In this talk I will present 2 cases of Recommender Systems "in the wild". Their designs were heavily influenced by a thorough analysis of the data generated by the target platforms. In both cases, we show that the previous work, driven by intuitive but wrong assumptions, cannot match the performance of our systems.
I will first introduce "Bartering Books to Beers: A Recommender System for Exchange Platforms", our latest paper published at WSDM2017. In this work we propose new models for bartering-based recommendation, for which we introduce three novel datasets from online bartering platforms. Surprisingly, we find that existing methods (based on matching algorithms) perform poorly on real-world platforms, as they rely on idealized assumptions that are not supported by real bartering data. We develop approaches based on Matrix Factorization in order to model the reciprocal interest between users and each other's items. We also find that the social ties between members have a strong influence, as does the time at which they trade, therefore we extend our model to be socially- and temporally-aware. In the second part of the talk I will introduce an ongoing project in collaboration with the Wikimedia Foundation. As of today, 37% of the articles in the English Wikipedia are flagged as "stubs" (e.g., not enough content, subpar quality, etc.) It would be therefore extremely useful to provide the Wikipedia editors with a RecySys which could guide them in improving the content and quality of such articles. Departing from previous work, often based on natural language generative models, we are currently developing a set of techniques to mine and recommend article templates (i.e., ordered lists of sections).

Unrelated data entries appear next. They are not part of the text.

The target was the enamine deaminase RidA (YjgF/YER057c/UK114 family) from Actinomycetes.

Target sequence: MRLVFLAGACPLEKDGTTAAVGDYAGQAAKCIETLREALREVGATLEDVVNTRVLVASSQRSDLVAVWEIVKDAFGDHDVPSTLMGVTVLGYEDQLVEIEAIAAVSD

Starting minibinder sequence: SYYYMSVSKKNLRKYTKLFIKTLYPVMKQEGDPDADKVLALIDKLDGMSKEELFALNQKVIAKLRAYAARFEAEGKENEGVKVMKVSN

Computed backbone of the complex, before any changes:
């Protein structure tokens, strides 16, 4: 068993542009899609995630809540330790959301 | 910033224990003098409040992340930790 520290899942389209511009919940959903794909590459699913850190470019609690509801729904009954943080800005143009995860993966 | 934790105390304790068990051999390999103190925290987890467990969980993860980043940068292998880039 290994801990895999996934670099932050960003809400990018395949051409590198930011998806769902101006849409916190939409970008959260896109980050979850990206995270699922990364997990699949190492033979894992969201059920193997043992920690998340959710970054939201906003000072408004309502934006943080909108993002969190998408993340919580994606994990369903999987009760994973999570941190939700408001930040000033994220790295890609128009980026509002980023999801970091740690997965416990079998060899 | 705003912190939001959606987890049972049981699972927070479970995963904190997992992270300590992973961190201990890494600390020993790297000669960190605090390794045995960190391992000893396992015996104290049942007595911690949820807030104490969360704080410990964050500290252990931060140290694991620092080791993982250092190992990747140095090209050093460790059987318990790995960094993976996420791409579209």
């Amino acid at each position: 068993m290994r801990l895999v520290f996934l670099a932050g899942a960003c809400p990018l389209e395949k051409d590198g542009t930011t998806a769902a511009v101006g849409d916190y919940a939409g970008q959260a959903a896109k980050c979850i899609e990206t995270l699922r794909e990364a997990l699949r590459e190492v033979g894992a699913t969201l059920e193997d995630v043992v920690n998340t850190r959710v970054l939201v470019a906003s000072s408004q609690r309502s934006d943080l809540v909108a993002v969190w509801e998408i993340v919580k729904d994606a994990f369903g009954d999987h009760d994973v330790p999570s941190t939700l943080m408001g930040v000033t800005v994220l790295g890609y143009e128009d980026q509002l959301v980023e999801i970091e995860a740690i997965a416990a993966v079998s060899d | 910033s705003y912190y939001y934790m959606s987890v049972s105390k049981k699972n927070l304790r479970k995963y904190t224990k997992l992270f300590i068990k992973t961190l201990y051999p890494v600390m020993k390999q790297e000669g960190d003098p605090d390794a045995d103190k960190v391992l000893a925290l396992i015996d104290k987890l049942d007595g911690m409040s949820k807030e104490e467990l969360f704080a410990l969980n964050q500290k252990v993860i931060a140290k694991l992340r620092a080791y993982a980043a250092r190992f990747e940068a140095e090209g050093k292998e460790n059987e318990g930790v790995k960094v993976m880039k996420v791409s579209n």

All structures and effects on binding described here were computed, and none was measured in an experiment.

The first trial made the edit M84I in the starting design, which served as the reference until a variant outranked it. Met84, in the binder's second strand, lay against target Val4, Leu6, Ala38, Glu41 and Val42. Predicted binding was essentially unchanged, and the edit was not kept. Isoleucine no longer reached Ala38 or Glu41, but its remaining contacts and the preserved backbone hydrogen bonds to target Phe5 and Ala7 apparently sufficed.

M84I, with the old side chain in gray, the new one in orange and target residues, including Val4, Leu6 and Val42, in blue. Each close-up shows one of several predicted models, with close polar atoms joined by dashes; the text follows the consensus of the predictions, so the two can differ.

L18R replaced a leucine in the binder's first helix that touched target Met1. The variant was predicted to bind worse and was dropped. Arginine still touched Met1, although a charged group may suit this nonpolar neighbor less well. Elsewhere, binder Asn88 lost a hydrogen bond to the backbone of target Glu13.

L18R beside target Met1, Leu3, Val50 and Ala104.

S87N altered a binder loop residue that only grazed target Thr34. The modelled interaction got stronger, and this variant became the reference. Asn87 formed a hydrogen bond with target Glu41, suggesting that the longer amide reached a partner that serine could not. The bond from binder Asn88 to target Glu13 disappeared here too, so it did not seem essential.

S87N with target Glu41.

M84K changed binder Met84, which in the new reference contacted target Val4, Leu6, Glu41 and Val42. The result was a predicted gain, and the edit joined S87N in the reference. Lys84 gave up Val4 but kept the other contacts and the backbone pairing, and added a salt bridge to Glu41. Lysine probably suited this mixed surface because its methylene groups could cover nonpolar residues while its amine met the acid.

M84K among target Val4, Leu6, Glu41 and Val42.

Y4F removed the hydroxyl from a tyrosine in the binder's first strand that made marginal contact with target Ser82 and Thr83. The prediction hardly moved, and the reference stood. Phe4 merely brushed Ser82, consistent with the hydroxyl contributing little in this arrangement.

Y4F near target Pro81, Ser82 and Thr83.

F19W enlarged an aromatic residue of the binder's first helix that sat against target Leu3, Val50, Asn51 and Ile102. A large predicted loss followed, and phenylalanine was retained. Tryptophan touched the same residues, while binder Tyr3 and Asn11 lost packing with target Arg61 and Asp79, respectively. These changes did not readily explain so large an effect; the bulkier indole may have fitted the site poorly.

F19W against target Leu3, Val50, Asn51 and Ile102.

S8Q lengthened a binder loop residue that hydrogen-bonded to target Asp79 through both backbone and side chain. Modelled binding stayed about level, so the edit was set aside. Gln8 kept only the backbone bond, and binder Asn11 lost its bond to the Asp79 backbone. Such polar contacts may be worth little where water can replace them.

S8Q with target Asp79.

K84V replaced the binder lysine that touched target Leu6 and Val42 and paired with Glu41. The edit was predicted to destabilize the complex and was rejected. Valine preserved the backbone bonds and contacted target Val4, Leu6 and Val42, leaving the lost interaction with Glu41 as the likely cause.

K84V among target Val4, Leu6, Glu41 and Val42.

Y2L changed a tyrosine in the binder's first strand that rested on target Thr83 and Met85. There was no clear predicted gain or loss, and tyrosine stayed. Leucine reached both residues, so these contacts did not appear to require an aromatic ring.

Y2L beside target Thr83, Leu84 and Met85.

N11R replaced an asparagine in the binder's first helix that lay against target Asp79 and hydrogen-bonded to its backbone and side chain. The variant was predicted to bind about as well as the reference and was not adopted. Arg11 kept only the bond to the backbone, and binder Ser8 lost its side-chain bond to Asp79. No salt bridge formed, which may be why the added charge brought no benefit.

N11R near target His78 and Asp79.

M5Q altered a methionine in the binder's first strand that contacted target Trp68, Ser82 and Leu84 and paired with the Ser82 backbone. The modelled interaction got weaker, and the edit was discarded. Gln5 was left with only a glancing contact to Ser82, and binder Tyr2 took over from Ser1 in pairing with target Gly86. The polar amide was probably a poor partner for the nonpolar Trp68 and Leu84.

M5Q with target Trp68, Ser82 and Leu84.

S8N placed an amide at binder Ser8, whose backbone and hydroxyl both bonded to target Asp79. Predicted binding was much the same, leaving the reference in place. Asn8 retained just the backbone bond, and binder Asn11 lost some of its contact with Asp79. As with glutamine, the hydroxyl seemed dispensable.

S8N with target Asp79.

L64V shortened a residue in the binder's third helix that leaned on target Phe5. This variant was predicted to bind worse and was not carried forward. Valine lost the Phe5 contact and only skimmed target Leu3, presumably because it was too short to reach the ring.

Michele Catasta is a research scientist and lecturer in Data Science at EPFL, Switzerland. In a few months he will move to Stanford (under Prof. Leskovec's supervision) to pursue his research agenda in data science and machine learning on massive datasets. Michele was in the founding team of Sindice.com, the largest Semantic Web search engine (now SIREn Solutions). He also worked for MIT Media Lab, Google and Yahoo Labs. In the past years, he received several awards and recognitions - among them, a focused grant from Samsung Research USA.